Donnerstag, 30. Juni 2016

"Ich habe zu knien begonnen" – Ringen um den Glauben in "Gott braucht dich nicht"

Esther Maria Magnis erzählt ihre persönliche Geschichte mit und ohne und wieder mit Gott – und dabei wirft sie eine Unzahl philosophischer, existenzieller, theologischer Fragen auf, die sie in souverän eigener und eindringlicher Sprache präsentiert.
Kurz: ein Lesegenuss, der herausfordert und der, trotz mancher kleinen Längen, eine äußerst empfehlenswerte Lektüre für alle Glaubenden und mit Gott Ringenden ist. Formal handelt es sich dabei um einen Hybriden: neben essayistische Passagen treten Erinnerungen, neben Kommentaren zu grundsätzlichen Fragen stehen poetische oder romanhafte Passagen.

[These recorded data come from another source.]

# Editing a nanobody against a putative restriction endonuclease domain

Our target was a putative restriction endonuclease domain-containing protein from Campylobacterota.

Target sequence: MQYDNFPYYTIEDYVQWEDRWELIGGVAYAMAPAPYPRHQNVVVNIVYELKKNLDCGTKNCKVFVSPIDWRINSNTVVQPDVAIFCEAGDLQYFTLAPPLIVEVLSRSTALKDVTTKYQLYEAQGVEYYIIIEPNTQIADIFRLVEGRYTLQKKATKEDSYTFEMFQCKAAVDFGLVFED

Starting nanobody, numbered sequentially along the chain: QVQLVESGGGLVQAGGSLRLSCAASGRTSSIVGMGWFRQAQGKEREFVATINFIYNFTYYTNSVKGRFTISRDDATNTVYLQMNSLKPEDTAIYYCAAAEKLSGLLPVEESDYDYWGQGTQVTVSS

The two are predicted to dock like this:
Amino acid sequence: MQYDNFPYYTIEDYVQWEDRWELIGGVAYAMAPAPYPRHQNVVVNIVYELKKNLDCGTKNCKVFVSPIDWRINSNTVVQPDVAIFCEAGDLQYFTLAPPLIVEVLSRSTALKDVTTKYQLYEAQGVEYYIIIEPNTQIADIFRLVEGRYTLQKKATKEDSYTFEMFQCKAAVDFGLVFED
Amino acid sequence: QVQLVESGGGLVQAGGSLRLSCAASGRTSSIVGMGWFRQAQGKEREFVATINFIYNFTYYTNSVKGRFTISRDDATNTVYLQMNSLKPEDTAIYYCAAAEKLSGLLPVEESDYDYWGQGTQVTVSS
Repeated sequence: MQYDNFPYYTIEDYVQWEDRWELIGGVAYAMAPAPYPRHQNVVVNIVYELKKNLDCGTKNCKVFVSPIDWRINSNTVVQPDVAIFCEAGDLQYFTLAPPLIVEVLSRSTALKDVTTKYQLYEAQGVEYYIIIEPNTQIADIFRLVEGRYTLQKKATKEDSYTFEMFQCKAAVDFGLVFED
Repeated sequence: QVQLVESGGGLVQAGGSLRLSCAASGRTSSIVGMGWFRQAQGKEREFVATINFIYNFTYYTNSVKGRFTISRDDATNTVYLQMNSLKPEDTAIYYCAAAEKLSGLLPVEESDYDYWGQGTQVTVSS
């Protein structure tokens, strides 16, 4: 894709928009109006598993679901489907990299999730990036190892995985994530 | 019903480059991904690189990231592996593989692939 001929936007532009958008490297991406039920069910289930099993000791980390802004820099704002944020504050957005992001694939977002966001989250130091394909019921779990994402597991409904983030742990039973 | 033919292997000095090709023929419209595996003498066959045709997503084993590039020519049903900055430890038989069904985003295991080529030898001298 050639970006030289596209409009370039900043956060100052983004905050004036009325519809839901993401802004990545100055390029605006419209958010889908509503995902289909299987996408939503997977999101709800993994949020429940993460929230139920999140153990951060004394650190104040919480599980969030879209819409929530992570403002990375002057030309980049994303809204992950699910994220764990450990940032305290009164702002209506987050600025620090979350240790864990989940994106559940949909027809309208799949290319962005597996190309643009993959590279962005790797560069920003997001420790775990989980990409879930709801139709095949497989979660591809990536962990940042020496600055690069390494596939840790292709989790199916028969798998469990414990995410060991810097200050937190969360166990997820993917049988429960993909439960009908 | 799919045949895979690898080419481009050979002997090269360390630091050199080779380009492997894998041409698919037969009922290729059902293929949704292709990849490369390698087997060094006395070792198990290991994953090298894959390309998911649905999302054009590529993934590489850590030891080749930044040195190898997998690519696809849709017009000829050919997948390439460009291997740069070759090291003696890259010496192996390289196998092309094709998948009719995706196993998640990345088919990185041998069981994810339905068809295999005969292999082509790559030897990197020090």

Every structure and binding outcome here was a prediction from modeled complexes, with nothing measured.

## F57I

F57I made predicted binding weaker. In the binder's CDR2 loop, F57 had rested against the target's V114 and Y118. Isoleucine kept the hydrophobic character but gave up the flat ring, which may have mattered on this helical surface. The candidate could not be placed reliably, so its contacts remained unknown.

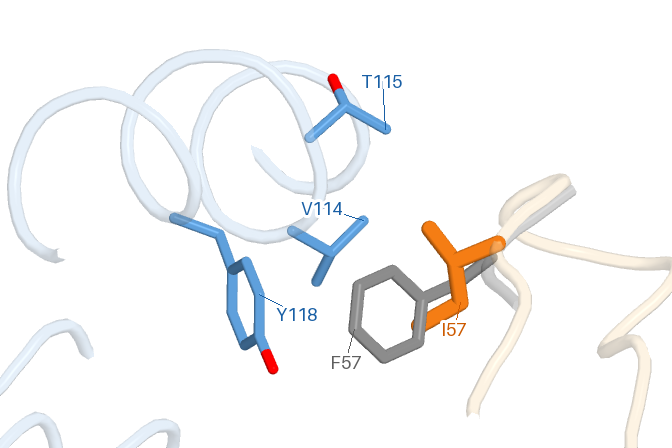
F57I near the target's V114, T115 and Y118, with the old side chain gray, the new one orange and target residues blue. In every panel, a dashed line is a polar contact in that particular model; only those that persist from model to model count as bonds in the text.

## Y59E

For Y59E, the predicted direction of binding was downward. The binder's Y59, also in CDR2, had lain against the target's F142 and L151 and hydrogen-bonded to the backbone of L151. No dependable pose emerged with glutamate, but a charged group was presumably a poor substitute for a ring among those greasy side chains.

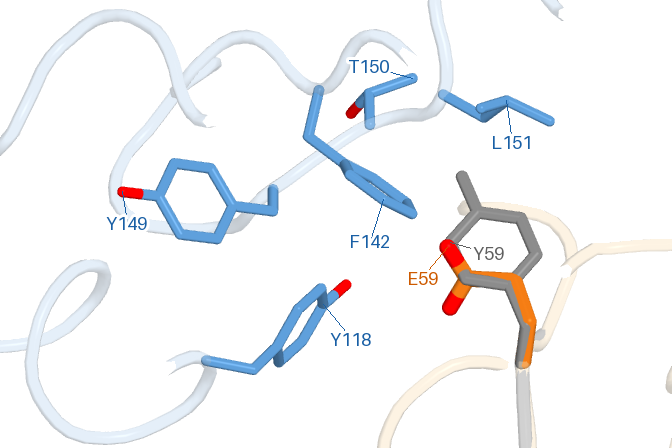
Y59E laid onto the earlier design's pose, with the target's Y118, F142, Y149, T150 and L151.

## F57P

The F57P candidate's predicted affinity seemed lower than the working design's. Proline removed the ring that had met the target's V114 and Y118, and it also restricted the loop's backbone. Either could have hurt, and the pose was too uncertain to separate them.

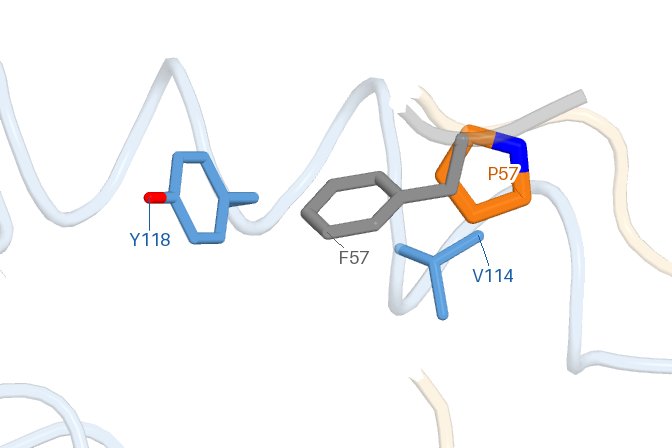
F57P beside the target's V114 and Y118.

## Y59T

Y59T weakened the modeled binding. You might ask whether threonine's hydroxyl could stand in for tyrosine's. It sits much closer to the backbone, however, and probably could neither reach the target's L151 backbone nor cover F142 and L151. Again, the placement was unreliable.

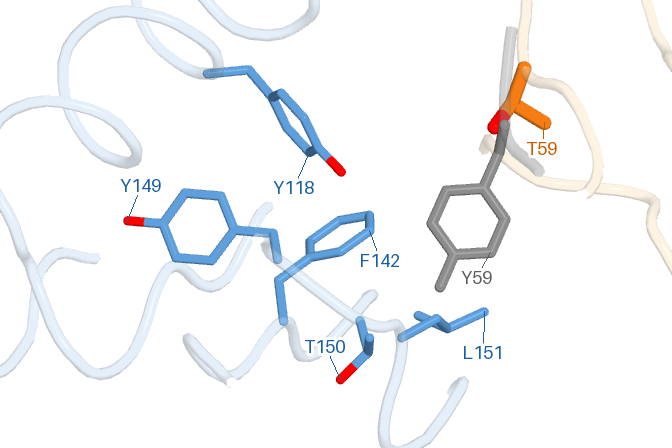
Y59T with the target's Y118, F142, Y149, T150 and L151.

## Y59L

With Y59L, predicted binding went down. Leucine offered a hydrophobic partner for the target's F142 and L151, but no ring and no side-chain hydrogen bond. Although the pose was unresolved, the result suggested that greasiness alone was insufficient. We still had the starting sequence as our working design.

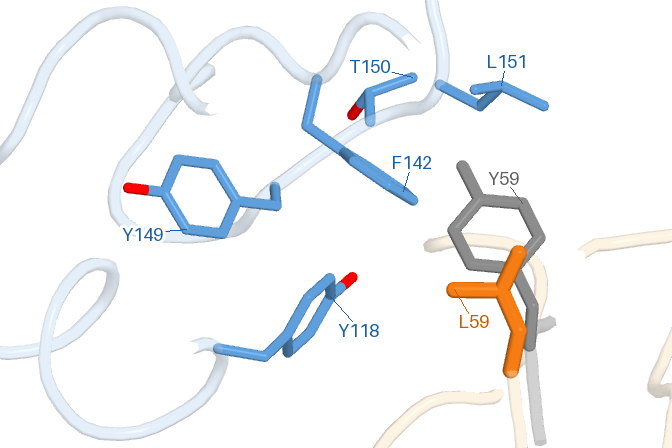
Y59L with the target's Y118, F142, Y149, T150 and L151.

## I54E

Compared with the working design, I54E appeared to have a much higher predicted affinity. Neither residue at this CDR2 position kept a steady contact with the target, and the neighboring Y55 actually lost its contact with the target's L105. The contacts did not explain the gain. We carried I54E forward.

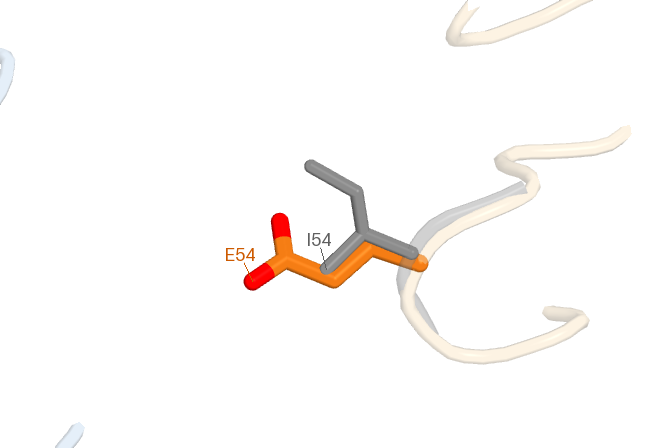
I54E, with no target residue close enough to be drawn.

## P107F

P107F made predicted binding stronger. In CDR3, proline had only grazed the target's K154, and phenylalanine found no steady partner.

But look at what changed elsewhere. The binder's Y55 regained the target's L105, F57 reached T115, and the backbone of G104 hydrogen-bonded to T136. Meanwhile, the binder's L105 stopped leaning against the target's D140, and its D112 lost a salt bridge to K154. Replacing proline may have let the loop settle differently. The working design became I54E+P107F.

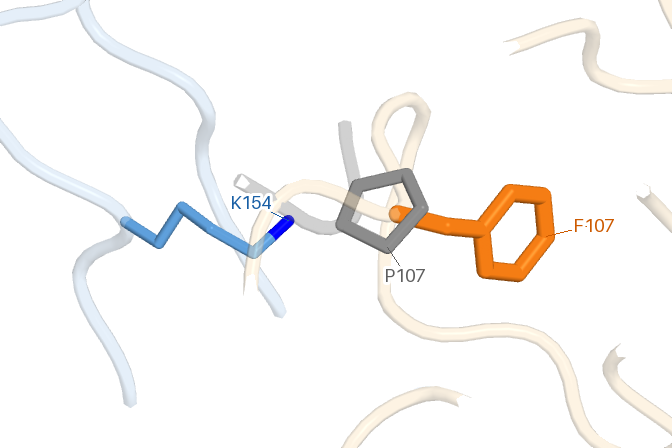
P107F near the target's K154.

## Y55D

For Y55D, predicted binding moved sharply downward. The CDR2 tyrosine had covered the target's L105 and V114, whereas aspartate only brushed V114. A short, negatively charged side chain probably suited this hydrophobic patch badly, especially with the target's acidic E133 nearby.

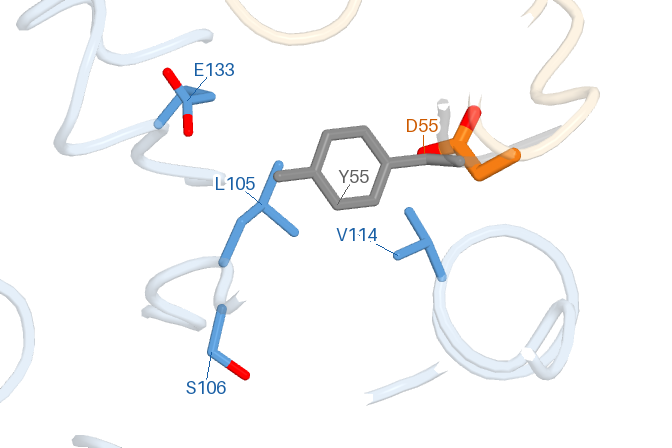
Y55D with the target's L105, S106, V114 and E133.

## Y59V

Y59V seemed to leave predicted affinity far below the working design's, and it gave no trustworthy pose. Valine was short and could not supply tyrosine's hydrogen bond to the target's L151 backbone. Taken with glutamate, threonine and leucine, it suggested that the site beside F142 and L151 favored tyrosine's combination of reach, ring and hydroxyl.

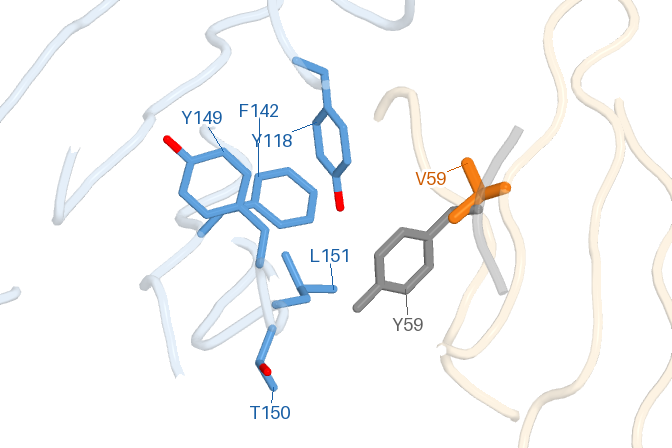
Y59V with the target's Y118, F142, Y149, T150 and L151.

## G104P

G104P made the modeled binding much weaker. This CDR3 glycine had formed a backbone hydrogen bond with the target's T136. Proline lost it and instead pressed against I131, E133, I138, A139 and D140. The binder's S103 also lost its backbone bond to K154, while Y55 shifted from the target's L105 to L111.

Alles Umschaufeln. Grünheide, 2016.
Die mittlerweile als studierte Religionswissenschaftlerin in Berlin lebende Autorin beschreibt zunächst die spießige Gläubigkeit rings um ihre Herkunftsfamilie, die in den deutschen Kirchen oft zu finden ist: viel Politik und viel Moral, viel musikalisches Pathos und in all dem wenig Gespür für den so unfassbar alles überragenden Gott.
Trotzdem scheint es, als würde sie schon als Kind und Jugendliche einen besonderen religiösen Sensus besitzen, der sie befähigt, wirklich zu beten.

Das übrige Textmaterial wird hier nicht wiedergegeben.